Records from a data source

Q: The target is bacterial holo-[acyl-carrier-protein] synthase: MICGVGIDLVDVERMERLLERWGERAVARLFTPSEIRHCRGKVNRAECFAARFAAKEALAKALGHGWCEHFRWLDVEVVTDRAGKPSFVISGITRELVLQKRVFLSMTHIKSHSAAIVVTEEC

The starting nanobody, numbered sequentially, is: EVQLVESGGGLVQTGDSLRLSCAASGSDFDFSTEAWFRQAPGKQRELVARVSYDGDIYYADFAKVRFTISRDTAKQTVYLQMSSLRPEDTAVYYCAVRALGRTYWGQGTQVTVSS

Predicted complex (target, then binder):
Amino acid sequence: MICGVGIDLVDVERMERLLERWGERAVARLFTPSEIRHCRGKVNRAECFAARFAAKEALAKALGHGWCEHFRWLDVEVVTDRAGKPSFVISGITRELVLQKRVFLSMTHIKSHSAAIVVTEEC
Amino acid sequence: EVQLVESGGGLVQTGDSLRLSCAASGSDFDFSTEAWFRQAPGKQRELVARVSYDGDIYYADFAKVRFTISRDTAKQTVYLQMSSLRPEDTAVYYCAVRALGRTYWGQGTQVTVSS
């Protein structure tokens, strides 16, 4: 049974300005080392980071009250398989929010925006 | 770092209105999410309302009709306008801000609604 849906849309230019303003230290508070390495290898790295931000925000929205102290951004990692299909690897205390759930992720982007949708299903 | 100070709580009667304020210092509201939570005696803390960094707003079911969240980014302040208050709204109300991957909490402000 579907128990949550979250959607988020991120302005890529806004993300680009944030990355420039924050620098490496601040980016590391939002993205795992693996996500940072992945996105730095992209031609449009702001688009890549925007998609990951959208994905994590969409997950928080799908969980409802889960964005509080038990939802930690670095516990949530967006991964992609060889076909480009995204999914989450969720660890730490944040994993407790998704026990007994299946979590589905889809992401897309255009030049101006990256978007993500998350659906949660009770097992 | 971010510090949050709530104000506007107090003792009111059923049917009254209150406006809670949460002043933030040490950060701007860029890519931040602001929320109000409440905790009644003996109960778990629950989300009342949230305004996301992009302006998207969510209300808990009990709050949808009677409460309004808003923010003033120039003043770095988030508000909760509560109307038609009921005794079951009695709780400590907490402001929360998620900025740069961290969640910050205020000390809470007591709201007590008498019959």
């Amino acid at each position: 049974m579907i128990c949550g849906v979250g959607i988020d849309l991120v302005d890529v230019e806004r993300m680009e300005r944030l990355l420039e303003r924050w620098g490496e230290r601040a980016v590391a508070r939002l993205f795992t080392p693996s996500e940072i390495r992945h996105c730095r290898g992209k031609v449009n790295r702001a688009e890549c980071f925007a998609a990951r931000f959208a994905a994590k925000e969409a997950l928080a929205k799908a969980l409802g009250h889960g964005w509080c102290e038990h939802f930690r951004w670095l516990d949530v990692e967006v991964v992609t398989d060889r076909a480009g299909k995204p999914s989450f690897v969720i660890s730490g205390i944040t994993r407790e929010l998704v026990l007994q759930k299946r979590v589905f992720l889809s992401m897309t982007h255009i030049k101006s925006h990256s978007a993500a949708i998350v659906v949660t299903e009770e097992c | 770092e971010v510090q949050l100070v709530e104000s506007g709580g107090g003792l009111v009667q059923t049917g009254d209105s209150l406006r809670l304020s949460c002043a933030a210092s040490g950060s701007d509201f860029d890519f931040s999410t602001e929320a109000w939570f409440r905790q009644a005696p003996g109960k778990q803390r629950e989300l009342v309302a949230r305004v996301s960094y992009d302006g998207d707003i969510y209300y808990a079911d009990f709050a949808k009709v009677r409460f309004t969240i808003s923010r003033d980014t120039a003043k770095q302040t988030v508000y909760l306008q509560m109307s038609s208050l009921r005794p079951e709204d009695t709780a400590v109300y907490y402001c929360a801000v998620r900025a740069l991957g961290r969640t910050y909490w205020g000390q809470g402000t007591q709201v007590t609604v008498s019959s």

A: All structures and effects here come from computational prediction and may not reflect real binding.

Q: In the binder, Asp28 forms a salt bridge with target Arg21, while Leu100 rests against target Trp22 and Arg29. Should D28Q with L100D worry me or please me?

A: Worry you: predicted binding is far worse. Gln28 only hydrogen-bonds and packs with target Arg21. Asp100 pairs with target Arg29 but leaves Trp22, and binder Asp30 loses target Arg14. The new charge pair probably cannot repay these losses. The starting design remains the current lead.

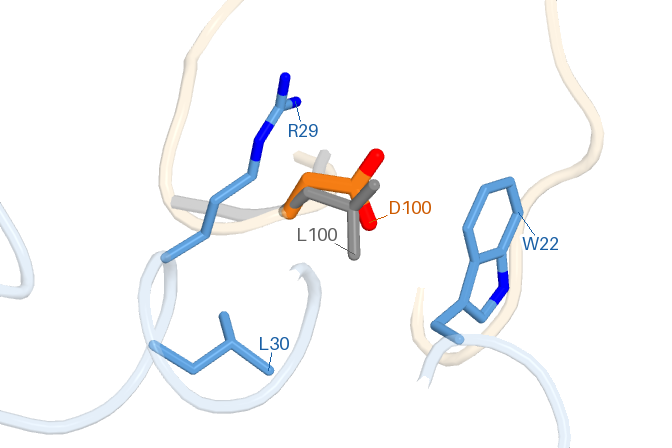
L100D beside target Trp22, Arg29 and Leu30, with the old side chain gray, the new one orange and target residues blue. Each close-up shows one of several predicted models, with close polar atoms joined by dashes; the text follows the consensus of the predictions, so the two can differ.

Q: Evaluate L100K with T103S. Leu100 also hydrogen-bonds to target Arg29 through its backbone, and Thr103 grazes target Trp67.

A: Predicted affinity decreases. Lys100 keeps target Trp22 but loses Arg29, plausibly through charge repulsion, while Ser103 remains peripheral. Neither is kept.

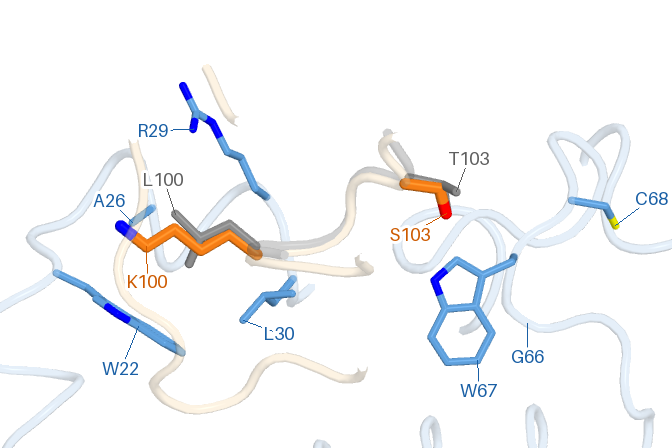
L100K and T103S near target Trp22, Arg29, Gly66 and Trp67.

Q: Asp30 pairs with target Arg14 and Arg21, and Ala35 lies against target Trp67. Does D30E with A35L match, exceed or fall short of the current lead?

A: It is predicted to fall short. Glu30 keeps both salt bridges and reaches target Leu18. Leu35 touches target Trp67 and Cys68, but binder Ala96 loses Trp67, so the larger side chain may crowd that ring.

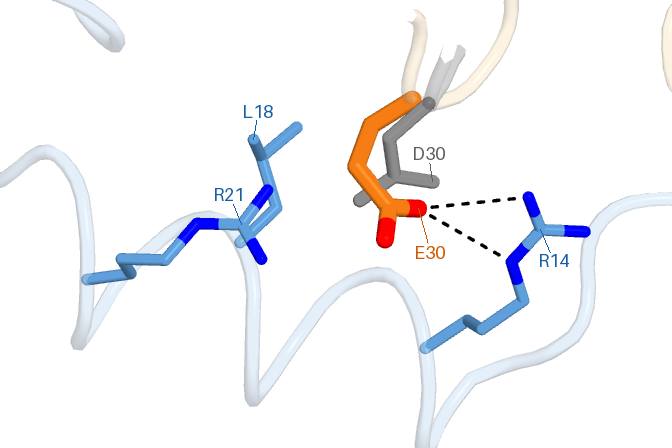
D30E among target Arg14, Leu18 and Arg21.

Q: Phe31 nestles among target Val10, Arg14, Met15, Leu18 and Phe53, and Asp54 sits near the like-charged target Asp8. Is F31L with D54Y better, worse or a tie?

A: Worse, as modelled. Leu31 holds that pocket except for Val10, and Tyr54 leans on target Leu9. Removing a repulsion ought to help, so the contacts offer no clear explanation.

* * *

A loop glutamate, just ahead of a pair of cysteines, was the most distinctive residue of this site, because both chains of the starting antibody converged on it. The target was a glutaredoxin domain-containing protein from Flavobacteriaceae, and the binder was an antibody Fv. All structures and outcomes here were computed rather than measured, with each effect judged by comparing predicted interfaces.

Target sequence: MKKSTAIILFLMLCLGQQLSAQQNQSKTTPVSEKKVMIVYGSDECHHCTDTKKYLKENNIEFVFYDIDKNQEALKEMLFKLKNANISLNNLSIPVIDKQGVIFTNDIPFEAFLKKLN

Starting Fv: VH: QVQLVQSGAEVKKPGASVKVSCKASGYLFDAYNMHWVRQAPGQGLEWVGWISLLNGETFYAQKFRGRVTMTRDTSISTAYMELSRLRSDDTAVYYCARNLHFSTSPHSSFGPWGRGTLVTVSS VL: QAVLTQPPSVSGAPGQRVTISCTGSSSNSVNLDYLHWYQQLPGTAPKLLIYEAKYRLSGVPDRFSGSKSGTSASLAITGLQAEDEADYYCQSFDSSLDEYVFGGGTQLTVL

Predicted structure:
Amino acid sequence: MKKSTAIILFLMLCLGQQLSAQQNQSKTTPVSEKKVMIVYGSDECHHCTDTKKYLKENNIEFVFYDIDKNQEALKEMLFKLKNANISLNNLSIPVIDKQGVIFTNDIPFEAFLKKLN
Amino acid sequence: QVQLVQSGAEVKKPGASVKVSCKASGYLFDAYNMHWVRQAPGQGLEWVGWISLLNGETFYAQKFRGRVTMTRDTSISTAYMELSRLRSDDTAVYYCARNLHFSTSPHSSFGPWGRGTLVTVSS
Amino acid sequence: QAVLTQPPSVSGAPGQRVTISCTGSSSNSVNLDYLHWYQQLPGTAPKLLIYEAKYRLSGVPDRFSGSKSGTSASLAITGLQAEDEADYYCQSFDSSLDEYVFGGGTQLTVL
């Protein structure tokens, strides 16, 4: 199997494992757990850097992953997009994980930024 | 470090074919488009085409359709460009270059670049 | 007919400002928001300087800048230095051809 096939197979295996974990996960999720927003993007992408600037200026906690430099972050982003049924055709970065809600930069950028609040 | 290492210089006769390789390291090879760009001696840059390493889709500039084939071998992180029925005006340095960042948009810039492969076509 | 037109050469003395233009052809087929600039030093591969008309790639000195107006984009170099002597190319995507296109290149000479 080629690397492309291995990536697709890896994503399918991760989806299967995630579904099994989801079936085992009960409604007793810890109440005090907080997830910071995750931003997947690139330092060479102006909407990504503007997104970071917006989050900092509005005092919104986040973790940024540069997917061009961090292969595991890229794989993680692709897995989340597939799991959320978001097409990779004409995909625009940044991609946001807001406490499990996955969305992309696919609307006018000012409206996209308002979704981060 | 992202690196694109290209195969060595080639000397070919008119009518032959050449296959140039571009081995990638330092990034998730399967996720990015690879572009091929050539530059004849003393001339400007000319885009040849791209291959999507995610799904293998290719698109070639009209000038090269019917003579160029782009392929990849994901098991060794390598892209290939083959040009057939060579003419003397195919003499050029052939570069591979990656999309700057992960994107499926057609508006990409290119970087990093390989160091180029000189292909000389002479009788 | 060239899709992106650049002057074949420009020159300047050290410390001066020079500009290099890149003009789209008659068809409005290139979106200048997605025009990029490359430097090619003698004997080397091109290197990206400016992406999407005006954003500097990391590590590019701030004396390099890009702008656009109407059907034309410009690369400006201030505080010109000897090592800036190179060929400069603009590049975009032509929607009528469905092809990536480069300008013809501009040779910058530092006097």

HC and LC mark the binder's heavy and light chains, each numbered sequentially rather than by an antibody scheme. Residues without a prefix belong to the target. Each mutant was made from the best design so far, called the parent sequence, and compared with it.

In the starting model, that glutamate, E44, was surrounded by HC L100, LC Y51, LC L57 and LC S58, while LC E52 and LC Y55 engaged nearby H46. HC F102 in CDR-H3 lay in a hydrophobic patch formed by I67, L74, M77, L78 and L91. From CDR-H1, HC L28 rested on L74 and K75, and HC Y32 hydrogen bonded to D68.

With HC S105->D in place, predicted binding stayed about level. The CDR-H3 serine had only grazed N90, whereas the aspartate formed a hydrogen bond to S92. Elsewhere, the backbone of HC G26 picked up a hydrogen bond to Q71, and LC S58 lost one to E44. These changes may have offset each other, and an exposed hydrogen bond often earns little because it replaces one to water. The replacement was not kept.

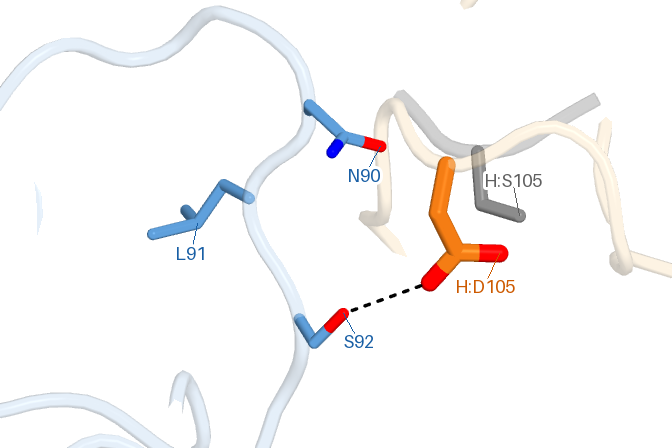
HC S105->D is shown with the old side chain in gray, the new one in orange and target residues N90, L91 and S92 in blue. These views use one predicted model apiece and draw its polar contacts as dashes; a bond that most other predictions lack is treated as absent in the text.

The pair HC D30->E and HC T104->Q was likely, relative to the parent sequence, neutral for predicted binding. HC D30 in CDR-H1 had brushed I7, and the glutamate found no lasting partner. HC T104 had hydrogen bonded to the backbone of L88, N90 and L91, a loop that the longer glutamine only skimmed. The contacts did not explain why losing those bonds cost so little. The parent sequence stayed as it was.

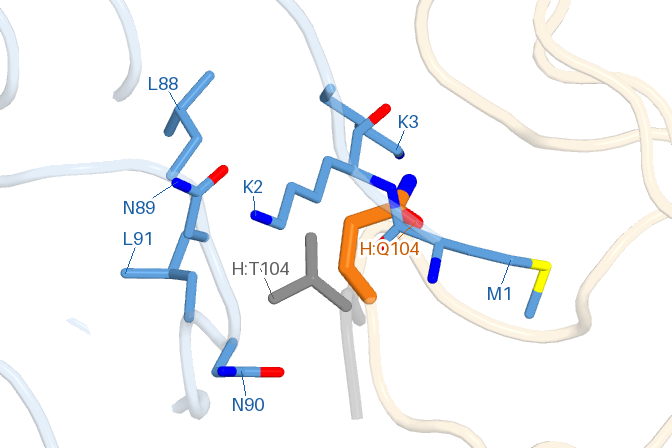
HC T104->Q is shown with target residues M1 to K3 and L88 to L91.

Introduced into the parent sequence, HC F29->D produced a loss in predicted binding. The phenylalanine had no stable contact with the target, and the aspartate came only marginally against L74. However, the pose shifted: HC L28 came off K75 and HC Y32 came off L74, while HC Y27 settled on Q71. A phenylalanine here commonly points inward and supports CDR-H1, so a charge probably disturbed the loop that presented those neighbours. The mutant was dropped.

THE PROBLEM: Could you return exactly the lines above from the line with "Q: Phe31 nestles" to the line with "A: Worse, as", both included, and nothing else?

ANSWER SECTION:
Q: Phe31 nestles among target Val10, Arg14, Met15, Leu18 and Phe53, and Asp54 sits near the like-charged target Asp8. Is F31L with D54Y better, worse or a tie?

A: Worse, as modelled. Leu31 holds that pocket except for Val10, and Tyr54 leans on target Leu9. Removing a repulsion ought to help, so the contacts offer no clear explanation.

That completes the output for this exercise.